Requirement. Write out the line with "## Candidate 9: I39F+H50F" and every later line through the end of the data below, exactly as given, with no pictures in the copy.

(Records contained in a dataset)
________

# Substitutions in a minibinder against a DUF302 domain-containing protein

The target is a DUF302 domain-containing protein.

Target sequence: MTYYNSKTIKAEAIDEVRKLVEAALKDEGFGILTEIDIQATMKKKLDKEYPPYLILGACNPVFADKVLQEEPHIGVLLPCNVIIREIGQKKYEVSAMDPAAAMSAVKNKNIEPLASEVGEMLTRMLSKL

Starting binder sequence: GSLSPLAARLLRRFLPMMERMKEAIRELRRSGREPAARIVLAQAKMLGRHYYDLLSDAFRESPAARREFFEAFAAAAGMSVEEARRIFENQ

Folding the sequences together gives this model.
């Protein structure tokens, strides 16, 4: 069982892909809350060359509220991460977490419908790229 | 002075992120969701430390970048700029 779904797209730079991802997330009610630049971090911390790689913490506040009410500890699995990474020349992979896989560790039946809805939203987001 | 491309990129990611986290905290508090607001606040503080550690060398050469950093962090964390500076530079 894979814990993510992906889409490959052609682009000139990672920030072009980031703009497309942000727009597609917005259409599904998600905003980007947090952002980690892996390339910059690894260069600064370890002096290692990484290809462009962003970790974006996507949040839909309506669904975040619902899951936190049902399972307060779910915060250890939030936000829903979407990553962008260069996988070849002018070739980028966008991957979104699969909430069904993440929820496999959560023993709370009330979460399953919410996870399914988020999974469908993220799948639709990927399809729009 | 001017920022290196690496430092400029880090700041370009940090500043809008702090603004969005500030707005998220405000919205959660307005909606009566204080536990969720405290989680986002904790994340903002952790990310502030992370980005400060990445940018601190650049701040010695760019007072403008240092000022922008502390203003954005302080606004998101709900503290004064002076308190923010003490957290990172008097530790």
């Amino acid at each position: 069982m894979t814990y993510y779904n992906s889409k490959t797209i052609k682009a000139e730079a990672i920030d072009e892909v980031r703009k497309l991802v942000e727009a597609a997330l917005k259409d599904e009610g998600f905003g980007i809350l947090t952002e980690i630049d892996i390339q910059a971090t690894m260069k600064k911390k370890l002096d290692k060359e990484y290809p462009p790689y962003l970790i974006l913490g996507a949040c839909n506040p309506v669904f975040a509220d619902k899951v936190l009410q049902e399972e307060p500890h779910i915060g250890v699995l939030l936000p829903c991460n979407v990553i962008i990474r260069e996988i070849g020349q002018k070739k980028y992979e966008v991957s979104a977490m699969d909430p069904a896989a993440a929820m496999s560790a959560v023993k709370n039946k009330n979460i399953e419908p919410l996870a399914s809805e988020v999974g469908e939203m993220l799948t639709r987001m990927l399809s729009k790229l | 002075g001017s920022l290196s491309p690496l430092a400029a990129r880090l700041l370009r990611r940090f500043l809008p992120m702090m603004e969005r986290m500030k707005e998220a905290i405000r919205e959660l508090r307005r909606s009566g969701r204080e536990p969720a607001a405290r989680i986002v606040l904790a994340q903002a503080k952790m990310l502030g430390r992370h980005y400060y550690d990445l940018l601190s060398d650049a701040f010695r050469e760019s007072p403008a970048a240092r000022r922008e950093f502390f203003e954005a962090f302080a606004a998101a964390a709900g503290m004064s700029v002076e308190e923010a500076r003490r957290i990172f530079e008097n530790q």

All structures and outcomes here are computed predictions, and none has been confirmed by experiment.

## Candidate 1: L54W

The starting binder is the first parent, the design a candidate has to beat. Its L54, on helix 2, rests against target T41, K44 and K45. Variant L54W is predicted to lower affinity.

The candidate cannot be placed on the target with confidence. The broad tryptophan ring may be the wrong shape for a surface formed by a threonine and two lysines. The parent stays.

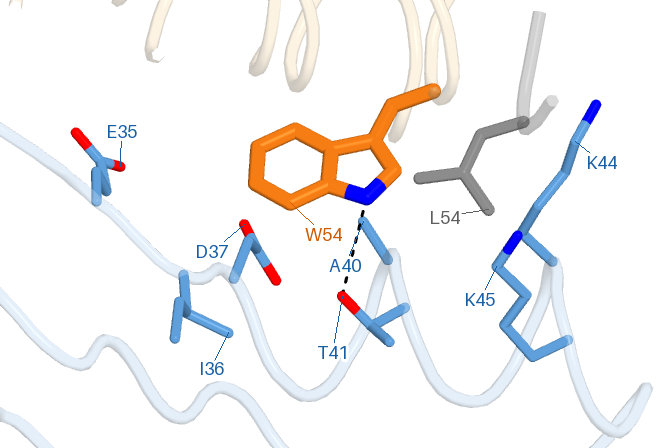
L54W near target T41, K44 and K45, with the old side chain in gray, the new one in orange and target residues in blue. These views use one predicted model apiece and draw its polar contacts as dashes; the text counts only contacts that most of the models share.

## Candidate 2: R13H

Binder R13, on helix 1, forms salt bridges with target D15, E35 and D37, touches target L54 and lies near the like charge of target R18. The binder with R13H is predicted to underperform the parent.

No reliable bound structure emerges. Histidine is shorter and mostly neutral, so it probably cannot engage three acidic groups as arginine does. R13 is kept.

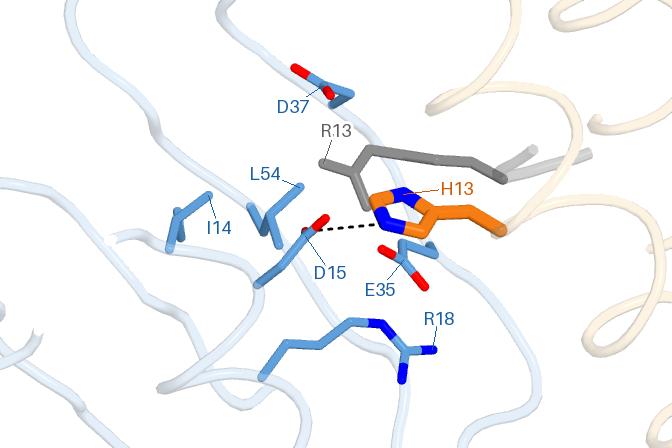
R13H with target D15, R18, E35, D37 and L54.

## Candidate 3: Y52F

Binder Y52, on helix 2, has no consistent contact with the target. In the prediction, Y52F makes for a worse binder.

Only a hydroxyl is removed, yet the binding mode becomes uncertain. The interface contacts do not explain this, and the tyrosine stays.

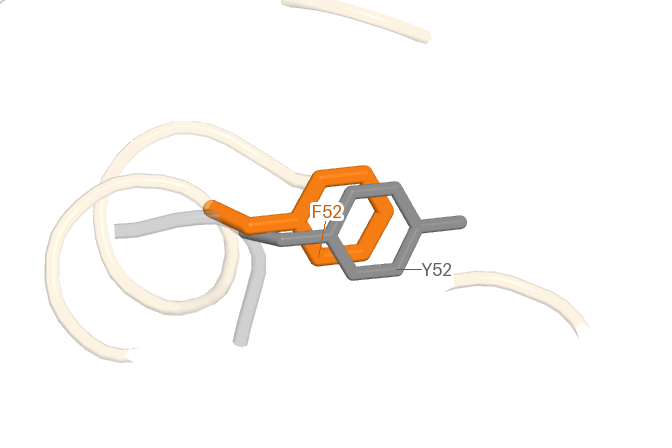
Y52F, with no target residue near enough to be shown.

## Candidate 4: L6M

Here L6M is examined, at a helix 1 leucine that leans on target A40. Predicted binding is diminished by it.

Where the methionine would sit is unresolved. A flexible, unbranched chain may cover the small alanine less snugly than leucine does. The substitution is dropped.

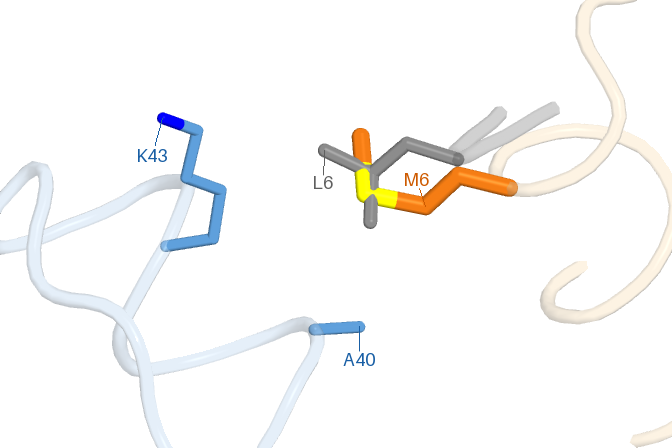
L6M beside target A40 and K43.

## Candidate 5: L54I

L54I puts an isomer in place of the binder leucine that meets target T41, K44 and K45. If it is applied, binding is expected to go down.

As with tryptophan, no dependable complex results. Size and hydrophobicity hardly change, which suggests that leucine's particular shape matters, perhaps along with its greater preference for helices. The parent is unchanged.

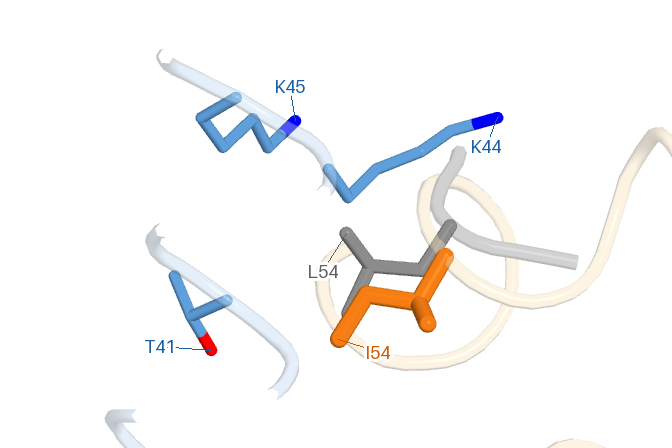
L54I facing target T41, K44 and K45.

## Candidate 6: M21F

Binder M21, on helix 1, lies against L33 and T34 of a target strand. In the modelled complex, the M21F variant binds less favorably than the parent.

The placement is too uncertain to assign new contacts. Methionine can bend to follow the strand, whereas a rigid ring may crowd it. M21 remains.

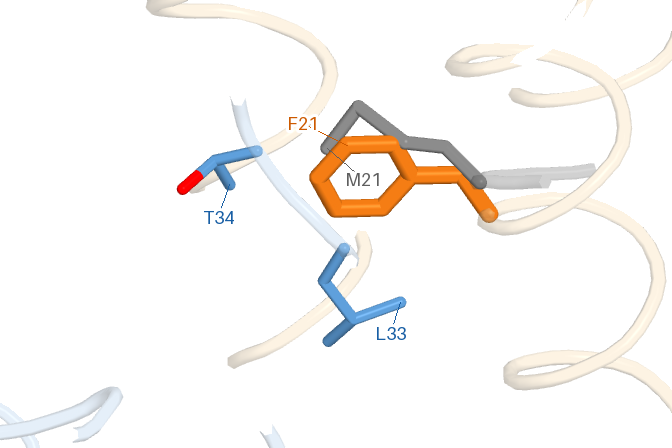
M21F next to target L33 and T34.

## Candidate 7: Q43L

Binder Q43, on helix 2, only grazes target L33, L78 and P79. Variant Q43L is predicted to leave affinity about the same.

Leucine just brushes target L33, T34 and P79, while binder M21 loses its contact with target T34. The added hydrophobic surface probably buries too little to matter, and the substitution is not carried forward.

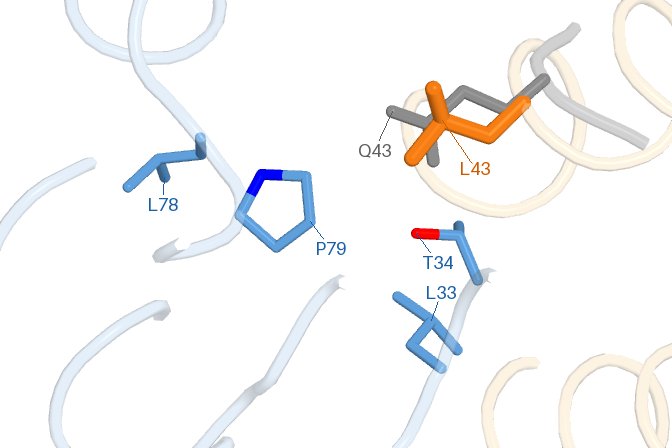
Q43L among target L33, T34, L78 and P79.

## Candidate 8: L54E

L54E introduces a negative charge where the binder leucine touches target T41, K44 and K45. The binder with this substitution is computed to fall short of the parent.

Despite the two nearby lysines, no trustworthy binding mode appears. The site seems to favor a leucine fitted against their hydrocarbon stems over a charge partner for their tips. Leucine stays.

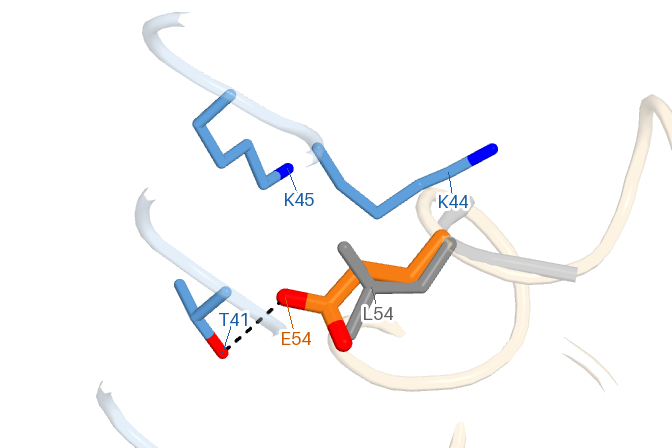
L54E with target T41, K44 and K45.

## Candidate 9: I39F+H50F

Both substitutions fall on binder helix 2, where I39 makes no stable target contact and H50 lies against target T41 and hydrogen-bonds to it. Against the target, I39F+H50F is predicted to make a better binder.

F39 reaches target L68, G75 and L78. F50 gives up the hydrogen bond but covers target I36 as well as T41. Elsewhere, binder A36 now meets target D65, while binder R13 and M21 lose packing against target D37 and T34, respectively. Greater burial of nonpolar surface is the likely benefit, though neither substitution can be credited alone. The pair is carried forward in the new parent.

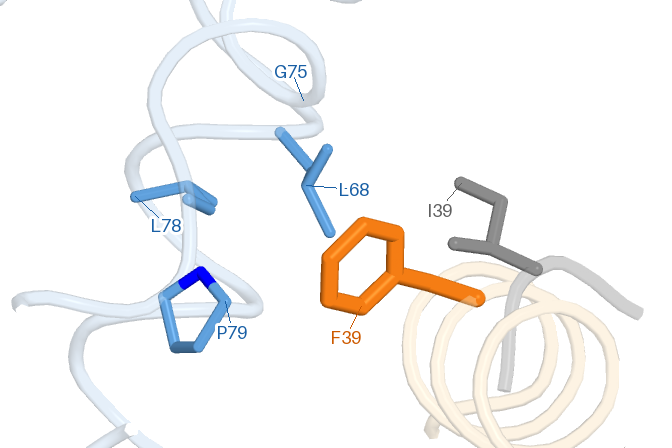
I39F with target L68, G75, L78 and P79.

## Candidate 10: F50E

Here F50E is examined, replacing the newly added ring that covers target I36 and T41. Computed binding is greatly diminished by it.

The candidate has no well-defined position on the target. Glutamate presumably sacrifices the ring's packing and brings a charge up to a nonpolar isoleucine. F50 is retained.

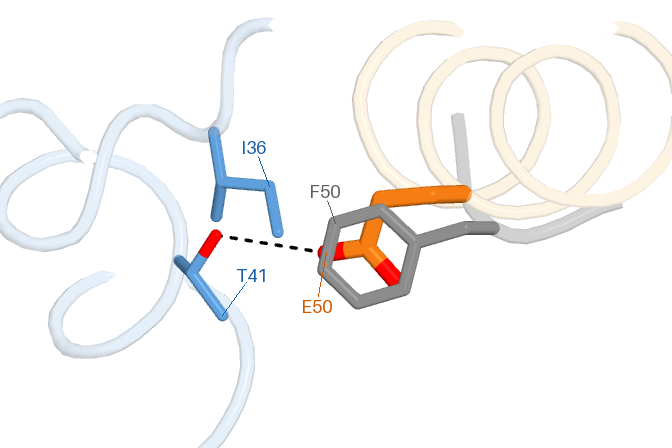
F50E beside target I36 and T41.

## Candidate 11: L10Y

________

Your response.
## Candidate 9: I39F+H50F

Both substitutions fall on binder helix 2, where I39 makes no stable target contact and H50 lies against target T41 and hydrogen-bonds to it. Against the target, I39F+H50F is predicted to make a better binder.

F39 reaches target L68, G75 and L78. F50 gives up the hydrogen bond but covers target I36 as well as T41. Elsewhere, binder A36 now meets target D65, while binder R13 and M21 lose packing against target D37 and T34, respectively. Greater burial of nonpolar surface is the likely benefit, though neither substitution can be credited alone. The pair is carried forward in the new parent.

I39F with target L68, G75, L78 and P79.

## Candidate 10: F50E

Here F50E is examined, replacing the newly added ring that covers target I36 and T41. Computed binding is greatly diminished by it.

The candidate has no well-defined position on the target. Glutamate presumably sacrifices the ring's packing and brings a charge up to a nonpolar isoleucine. F50 is retained.

F50E beside target I36 and T41.

## Candidate 11: L10Y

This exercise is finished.